▸ EXERCISE GOAL
The expected response is a copy of every line in the entries below that includes the word "gray".

▸ TASK INPUTS
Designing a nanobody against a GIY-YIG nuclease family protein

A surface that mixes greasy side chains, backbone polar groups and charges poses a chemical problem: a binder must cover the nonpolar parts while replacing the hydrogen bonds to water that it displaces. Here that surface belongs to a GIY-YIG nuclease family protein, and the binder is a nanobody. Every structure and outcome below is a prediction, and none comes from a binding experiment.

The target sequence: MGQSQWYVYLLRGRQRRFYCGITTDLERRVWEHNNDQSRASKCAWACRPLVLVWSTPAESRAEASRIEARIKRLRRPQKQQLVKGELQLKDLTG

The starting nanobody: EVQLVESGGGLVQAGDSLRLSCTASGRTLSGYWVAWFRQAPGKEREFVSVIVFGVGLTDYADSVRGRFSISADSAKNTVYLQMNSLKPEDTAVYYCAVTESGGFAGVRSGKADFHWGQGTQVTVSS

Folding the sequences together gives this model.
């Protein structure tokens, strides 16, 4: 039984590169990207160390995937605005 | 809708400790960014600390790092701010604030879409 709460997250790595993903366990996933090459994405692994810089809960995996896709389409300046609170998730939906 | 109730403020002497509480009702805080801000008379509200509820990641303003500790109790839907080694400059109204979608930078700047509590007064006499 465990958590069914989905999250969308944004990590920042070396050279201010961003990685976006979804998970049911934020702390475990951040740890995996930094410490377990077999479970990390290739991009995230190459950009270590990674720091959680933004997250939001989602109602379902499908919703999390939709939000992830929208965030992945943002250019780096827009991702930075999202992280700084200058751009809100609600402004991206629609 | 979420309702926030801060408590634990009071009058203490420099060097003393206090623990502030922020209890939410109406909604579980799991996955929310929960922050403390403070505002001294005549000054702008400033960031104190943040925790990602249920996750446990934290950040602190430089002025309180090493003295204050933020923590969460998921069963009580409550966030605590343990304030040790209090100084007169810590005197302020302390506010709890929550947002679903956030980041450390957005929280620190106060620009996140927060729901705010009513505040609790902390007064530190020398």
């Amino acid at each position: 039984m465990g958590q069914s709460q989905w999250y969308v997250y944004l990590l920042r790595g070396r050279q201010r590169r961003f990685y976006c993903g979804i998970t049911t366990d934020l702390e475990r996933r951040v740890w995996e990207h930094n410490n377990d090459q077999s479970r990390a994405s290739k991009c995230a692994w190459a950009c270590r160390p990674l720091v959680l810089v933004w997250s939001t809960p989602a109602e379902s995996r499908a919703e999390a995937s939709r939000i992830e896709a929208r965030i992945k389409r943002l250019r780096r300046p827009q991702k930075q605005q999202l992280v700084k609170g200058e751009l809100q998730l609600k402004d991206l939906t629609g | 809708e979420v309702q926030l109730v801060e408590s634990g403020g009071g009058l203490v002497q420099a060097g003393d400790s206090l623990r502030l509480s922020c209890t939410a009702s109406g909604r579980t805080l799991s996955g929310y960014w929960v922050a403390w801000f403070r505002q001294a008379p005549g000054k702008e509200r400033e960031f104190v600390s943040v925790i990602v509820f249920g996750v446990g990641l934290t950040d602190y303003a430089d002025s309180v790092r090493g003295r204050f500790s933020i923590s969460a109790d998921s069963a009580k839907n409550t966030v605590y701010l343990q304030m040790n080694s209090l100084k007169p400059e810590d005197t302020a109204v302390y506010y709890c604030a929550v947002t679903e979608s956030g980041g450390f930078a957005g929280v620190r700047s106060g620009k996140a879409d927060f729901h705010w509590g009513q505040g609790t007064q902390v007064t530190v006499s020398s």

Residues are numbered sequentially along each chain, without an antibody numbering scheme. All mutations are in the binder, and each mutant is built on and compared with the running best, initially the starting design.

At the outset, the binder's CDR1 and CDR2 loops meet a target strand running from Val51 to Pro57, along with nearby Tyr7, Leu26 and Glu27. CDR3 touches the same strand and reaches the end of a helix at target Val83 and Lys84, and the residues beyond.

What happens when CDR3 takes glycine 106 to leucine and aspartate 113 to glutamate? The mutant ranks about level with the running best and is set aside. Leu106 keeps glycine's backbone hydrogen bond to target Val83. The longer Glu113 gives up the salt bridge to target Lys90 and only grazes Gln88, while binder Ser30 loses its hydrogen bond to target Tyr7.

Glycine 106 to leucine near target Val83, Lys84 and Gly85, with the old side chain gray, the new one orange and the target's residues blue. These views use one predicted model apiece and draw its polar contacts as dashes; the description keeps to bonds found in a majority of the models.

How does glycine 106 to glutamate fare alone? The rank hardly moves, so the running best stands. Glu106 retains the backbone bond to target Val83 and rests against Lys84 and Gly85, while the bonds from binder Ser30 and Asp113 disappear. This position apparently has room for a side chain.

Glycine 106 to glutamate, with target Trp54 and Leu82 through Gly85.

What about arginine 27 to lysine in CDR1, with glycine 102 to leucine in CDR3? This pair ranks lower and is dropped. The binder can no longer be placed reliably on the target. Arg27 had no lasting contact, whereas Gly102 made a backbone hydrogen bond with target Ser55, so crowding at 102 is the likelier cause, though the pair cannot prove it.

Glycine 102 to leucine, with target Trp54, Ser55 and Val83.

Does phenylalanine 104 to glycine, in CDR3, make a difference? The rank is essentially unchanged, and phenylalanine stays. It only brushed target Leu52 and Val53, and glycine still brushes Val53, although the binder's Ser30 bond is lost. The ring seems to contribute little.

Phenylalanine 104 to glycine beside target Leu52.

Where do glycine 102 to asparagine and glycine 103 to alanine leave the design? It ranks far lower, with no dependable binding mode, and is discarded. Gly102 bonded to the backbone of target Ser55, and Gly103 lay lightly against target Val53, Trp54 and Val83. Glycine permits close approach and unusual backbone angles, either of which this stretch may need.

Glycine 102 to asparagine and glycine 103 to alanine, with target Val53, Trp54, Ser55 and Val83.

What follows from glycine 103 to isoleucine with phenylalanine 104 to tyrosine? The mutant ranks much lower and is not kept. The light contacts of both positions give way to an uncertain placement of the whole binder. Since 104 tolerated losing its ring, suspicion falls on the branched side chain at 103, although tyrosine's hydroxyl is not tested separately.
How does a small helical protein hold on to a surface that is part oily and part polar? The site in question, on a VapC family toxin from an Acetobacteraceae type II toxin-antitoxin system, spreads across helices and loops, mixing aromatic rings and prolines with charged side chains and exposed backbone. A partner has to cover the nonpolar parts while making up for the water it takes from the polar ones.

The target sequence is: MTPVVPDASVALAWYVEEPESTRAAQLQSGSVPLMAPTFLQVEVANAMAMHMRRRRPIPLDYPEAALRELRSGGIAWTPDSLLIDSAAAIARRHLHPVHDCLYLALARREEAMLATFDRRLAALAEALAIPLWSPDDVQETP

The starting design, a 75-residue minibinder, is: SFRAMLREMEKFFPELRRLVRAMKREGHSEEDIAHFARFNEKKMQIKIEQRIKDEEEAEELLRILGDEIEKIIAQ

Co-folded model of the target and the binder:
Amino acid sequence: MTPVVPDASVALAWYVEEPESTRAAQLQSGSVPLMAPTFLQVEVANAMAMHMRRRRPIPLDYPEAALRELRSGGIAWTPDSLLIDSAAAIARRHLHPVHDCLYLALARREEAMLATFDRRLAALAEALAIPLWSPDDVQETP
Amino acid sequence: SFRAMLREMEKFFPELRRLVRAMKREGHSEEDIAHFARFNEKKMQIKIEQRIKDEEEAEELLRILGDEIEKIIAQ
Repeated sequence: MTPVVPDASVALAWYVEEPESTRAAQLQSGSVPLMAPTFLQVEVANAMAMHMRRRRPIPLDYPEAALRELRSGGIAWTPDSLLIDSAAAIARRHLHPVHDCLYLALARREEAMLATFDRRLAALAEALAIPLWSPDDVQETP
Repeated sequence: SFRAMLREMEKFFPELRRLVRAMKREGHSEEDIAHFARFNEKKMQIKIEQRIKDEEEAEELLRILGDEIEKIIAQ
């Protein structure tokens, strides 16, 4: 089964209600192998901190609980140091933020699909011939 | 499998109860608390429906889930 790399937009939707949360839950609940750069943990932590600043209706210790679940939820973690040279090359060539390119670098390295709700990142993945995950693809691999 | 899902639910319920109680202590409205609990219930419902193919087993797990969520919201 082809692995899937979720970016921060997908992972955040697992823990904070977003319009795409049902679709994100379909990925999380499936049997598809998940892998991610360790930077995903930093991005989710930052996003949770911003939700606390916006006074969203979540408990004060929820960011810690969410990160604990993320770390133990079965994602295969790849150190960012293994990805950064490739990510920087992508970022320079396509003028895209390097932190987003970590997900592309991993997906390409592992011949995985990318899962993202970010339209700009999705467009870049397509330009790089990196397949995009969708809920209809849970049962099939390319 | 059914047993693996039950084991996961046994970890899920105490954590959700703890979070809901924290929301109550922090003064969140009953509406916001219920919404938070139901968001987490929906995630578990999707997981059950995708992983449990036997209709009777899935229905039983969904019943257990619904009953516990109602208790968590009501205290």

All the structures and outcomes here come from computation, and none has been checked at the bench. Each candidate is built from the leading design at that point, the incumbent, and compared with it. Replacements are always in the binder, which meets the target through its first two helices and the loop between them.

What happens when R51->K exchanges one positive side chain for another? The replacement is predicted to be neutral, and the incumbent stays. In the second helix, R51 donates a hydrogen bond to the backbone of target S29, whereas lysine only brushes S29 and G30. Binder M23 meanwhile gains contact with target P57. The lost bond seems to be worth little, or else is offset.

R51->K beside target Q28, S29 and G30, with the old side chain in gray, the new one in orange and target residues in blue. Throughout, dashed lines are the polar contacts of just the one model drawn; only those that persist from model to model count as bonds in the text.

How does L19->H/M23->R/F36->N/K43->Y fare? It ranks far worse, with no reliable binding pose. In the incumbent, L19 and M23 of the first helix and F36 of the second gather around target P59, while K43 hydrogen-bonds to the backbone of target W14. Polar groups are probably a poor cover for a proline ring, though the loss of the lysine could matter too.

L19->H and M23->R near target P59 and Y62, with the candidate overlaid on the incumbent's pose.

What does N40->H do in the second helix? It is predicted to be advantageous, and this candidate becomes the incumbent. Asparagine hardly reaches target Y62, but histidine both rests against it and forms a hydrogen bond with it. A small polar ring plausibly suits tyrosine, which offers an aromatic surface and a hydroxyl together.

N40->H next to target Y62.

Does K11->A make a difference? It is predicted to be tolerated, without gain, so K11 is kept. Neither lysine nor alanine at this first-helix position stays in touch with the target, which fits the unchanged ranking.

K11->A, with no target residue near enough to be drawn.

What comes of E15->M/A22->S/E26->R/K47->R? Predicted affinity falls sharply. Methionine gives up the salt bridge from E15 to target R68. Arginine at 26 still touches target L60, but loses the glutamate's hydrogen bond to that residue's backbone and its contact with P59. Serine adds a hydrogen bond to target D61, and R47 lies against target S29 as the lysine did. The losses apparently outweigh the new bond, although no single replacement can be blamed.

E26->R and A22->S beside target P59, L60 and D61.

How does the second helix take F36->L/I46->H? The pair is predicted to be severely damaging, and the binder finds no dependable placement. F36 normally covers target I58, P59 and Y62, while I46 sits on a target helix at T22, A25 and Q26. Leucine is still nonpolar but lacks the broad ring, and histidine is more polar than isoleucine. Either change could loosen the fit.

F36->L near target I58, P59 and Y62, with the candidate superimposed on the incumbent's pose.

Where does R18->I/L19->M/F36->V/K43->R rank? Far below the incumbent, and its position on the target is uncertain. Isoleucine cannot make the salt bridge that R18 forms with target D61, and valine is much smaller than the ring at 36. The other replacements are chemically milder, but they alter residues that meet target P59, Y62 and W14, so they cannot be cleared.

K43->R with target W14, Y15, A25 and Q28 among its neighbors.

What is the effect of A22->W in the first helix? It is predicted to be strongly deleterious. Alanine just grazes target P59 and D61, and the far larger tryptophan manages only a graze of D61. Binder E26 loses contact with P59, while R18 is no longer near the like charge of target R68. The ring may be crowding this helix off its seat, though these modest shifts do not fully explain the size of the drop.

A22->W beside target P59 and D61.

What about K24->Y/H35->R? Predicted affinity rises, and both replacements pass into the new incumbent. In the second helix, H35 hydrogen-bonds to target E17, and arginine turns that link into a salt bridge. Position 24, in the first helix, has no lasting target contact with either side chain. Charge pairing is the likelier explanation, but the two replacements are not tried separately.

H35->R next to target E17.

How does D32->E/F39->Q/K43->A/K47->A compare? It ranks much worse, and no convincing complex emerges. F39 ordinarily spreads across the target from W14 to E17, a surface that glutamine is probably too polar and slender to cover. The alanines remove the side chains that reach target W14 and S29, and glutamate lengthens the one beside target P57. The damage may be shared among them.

▸ RESULT OF THE TASK
Glycine 106 to leucine near target Val83, Lys84 and Gly85, with the old side chain gray, the new one orange and the target's residues blue. These views use one predicted model apiece and draw its polar contacts as dashes; the description keeps to bonds found in a majority of the models.
R51->K beside target Q28, S29 and G30, with the old side chain in gray, the new one in orange and target residues in blue. Throughout, dashed lines are the polar contacts of just the one model drawn; only those that persist from model to model count as bonds in the text.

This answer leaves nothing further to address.